# How to complete this task
Gather all lines in the records below that include the word "Amino".

== The records

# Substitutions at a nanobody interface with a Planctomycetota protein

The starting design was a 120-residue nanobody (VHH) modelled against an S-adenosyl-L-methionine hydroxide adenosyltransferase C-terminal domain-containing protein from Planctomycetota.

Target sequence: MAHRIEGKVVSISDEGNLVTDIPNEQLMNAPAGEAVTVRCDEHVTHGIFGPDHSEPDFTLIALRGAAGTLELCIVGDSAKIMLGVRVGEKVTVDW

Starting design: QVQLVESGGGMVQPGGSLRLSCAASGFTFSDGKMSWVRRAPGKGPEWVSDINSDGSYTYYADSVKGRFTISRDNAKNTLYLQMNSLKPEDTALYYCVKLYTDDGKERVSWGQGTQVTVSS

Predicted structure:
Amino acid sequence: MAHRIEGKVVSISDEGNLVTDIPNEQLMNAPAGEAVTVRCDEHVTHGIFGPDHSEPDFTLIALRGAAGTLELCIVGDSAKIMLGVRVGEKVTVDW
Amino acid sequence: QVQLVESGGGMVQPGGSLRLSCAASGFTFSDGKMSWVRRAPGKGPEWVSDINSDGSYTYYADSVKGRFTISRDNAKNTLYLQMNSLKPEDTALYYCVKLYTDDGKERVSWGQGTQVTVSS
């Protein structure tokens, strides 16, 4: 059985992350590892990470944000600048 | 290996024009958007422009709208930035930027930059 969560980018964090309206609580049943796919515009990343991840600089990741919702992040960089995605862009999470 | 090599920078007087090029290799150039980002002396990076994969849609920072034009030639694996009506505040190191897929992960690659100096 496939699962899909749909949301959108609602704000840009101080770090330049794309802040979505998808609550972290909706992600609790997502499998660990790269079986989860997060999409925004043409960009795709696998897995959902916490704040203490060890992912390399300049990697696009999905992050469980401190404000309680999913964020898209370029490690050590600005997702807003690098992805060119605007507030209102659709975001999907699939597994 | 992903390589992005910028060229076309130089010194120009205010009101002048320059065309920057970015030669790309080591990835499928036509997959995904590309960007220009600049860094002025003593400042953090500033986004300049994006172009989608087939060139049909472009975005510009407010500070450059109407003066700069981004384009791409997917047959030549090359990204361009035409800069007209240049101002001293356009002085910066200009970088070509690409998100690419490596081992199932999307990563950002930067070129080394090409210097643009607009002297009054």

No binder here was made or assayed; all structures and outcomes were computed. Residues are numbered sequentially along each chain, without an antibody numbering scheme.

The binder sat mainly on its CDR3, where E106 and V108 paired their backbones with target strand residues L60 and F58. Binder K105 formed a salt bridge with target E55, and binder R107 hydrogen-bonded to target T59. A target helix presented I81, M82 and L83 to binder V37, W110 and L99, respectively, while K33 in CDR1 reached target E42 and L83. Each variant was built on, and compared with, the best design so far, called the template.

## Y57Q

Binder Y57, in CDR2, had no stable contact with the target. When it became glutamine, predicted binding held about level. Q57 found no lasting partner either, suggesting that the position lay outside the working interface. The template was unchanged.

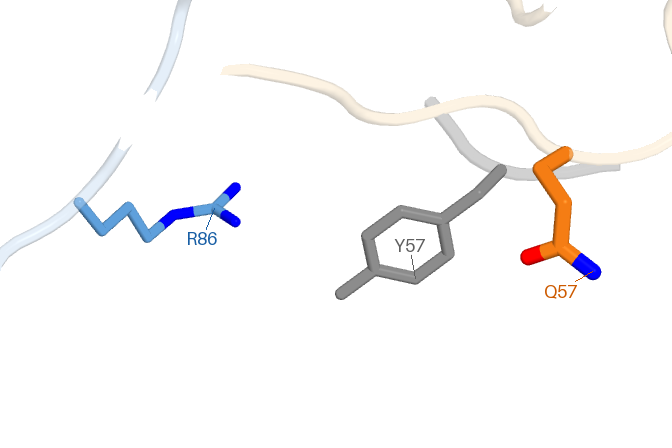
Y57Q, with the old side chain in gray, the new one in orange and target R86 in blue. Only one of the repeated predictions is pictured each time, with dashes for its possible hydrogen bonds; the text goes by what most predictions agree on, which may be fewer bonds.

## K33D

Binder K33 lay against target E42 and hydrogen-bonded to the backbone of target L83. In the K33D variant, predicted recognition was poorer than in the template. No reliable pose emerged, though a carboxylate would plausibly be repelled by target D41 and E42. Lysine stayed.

====

# Written reply
Amino acid sequence: MAHRIEGKVVSISDEGNLVTDIPNEQLMNAPAGEAVTVRCDEHVTHGIFGPDHSEPDFTLIALRGAAGTLELCIVGDSAKIMLGVRVGEKVTVDW
Amino acid sequence: QVQLVESGGGMVQPGGSLRLSCAASGFTFSDGKMSWVRRAPGKGPEWVSDINSDGSYTYYADSVKGRFTISRDNAKNTLYLQMNSLKPEDTALYYCVKLYTDDGKERVSWGQGTQVTVSS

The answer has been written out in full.